Poucas palavras geram tanto papo hoje em dia quanto o feminismo. Mas, antes de a gente falar sobre o que ela significa, é bom saber de onde ela veio. A resposta pode te pegar de surpresa. A palavra “feminismo” vem do latim “femina”, que quer dizer “mulher”. O sufixo “-ismo” indica um movimento ou ideia. Curiosamente, essa palavra não apareceu em um encontro político ou em um texto sobre igualdade. Seu primeiro registro oficial é de 1871, em um estudo médico na França, sobre a tuberculose.

A Origem Médica da Palavra

Muitas vezes, as pessoas ligam a criação do termo ao filósofo francês Charles Fourier. Ele defendia a igualdade entre homens e mulheres, criticando a situação da mulher na sociedade da época. No entanto, a historiadora Karen Offen diz que o termo “feminismo” não aparece nos escritos de Fourier.

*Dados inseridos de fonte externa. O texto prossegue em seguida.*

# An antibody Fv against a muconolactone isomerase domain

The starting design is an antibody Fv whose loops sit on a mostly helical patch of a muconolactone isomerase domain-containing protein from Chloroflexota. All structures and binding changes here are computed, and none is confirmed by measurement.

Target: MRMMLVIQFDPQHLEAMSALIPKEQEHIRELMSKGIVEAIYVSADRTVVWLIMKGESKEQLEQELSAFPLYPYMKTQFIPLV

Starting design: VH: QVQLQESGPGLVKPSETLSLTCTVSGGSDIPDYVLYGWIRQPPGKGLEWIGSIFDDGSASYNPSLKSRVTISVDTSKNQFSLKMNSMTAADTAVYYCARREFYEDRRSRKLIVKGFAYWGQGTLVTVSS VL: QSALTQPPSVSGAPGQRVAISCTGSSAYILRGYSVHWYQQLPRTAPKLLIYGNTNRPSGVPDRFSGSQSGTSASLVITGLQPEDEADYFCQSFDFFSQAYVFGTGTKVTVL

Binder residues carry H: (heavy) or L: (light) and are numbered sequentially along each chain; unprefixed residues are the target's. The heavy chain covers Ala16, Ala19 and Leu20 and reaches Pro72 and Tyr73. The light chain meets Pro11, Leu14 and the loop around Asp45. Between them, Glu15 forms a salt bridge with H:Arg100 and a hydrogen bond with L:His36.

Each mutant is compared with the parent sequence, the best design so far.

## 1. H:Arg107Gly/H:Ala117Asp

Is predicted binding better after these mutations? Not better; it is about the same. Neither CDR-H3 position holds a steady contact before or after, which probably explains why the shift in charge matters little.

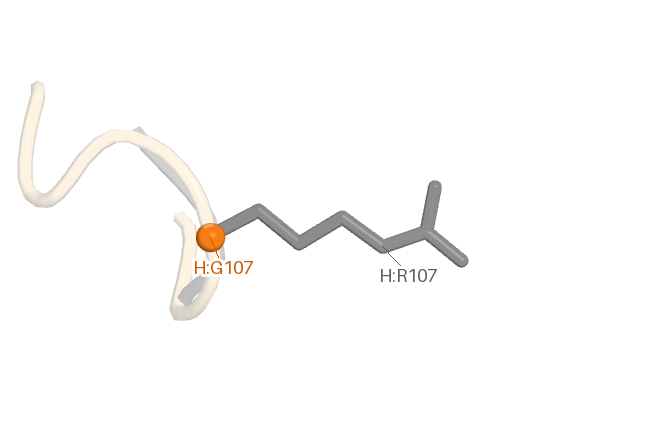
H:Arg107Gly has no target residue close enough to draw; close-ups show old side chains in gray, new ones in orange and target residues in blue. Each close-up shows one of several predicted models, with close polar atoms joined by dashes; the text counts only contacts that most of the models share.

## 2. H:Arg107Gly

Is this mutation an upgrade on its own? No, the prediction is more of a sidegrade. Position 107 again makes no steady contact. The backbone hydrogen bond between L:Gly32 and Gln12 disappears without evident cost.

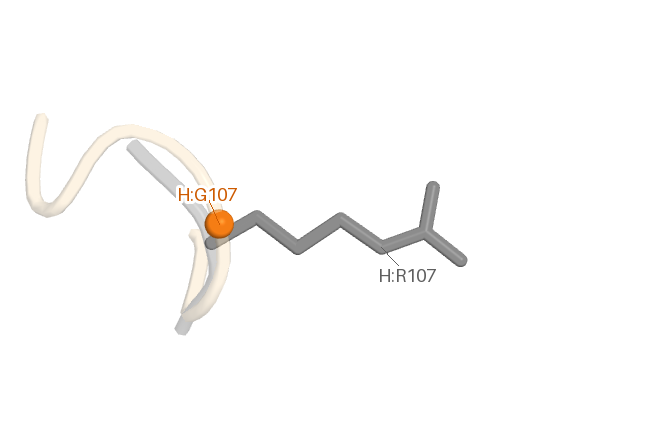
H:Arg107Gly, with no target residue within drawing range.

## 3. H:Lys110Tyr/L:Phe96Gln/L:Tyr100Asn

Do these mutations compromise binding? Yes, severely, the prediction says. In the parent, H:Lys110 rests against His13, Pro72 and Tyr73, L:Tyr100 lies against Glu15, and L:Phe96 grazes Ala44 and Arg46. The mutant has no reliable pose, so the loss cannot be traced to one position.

O primeiro uso real da palavra vem de outro lugar, mais inesperado ainda.

PUBLICIDADE

Um Médico e a Patologia do Feminismo

A palavra “féminisme” (feminismo, em francês) surge pela primeira vez em 1871. Ela estava em uma tese de doutorado apresentada na Faculdade de Medicina de Paris. O trabalho se chamava “Sobre o feminismo e o infantilismo entre os tuberculosos”. O autor era o médico Ferdinand Valère Faneau de la Cour.

Faneau de la Cour percebeu que alguns homens com tuberculose desenvolviam traços que ele via como femininos. Por exemplo, quadris maiores, voz fina, barba rala, cílios longos, pele macia e pálida, e até o aumento dos seios. Ele chamou esses sinais de “feminismo”. Para ele, era como uma parada no desenvolvimento masculino, uma feminização do corpo por causa da doença.

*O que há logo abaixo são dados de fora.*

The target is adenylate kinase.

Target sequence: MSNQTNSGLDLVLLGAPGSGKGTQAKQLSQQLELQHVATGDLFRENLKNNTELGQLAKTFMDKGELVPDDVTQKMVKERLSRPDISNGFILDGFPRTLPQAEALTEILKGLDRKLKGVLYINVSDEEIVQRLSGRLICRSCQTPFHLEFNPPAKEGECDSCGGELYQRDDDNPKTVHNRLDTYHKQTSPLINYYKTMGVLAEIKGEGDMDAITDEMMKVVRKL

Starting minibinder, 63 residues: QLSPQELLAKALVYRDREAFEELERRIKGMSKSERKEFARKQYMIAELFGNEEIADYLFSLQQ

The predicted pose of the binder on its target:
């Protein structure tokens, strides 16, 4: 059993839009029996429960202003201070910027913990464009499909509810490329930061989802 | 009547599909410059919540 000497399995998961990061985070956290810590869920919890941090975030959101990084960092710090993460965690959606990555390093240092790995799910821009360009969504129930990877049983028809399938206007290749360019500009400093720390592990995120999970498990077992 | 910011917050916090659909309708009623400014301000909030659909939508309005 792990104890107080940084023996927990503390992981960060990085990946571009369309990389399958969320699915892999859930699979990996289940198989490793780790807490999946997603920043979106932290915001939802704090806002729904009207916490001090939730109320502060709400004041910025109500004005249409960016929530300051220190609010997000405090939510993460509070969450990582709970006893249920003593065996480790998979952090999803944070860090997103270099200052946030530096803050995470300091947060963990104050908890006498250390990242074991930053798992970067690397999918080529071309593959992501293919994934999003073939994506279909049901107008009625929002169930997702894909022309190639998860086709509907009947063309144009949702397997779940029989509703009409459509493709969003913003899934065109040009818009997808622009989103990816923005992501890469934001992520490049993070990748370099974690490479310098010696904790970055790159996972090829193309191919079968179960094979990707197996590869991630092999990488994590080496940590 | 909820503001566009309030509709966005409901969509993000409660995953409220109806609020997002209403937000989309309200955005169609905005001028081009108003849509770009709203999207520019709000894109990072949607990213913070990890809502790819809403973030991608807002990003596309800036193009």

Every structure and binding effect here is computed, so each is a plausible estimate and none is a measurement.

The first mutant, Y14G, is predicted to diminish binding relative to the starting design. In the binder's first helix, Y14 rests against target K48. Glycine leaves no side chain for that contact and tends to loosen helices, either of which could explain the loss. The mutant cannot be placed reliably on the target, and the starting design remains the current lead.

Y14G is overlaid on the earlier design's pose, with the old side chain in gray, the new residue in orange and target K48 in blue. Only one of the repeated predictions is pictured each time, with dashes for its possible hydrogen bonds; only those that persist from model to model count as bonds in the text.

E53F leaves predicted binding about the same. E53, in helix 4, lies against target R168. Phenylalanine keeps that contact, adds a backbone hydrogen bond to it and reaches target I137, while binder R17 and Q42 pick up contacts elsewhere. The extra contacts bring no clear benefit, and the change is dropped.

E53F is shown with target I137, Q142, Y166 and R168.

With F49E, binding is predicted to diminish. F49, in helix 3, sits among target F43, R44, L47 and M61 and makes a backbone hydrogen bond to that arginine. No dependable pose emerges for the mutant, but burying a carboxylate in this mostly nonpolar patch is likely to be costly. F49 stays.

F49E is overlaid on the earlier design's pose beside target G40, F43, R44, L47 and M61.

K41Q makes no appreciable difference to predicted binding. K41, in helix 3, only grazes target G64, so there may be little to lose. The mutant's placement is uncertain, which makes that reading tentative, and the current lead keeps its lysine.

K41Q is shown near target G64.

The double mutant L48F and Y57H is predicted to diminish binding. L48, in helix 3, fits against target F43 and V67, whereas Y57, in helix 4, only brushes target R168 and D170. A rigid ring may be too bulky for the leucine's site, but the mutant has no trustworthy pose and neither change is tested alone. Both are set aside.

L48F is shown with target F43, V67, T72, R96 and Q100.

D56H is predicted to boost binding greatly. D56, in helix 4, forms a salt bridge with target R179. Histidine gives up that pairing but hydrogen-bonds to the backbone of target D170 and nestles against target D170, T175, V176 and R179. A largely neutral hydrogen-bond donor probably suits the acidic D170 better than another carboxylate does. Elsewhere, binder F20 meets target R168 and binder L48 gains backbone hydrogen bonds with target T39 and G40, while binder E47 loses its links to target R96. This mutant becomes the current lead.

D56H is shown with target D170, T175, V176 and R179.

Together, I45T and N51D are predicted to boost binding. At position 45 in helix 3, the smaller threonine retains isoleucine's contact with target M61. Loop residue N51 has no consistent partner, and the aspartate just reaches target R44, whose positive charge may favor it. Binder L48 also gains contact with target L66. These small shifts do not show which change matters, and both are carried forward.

O médico foi além. Ele ligava esse “feminismo” a paixões ou fraquezas de caráter. Essas eram características psicológicas e emocionais que, naquela época, se associavam às mulheres. A tradutora Eli Bonilla, que fala sobre línguas na internet como @panahispana, explica: “É importante notar que o termo era visto como uma doença. Isso mostra como as mulheres eram entendidas: algo negativo, que um homem não deveria ter.”

O Feminismo Ganha Outro Sentido

Um ano depois da tese médica, em 1872, a palavra mudou de contexto. Quem a usou dessa vez foi o escritor Alexandre Dumas Filho, autor de “A Dama das Camélias”. Ele a colocou em um texto chamado “O homem-mulher”. Nesse trabalho, Dumas Filho criticava as ideias de igualdade entre homens e mulheres. Ele defendia uma visão tradicional de sociedade.

Dumas Filho usou o termo “feminismo” para atacar as mulheres que buscavam mais direitos. Ele via essas mulheres como uma ameaça à ordem social. A palavra, então, saiu do consultório médico e foi para o debate público, mas com um sentido de crítica e até ofensa. Com o tempo, o feminismo se transformou. De um termo médico para uma condição física, virou uma palavra para descrever ideias de igualdade. Hoje, ela representa um movimento social importante.

Essa mudança mostra como as palavras podem evoluir. O feminismo de hoje luta por direitos iguais para todos. Ele busca mudar estruturas que limitam as pessoas por conta do gênero. Para entender o presente, a gente precisa conhecer o passado das palavras. Descobrir a história do feminismo nos ajuda a ver como as ideias sobre gênero mudaram e ainda mudam.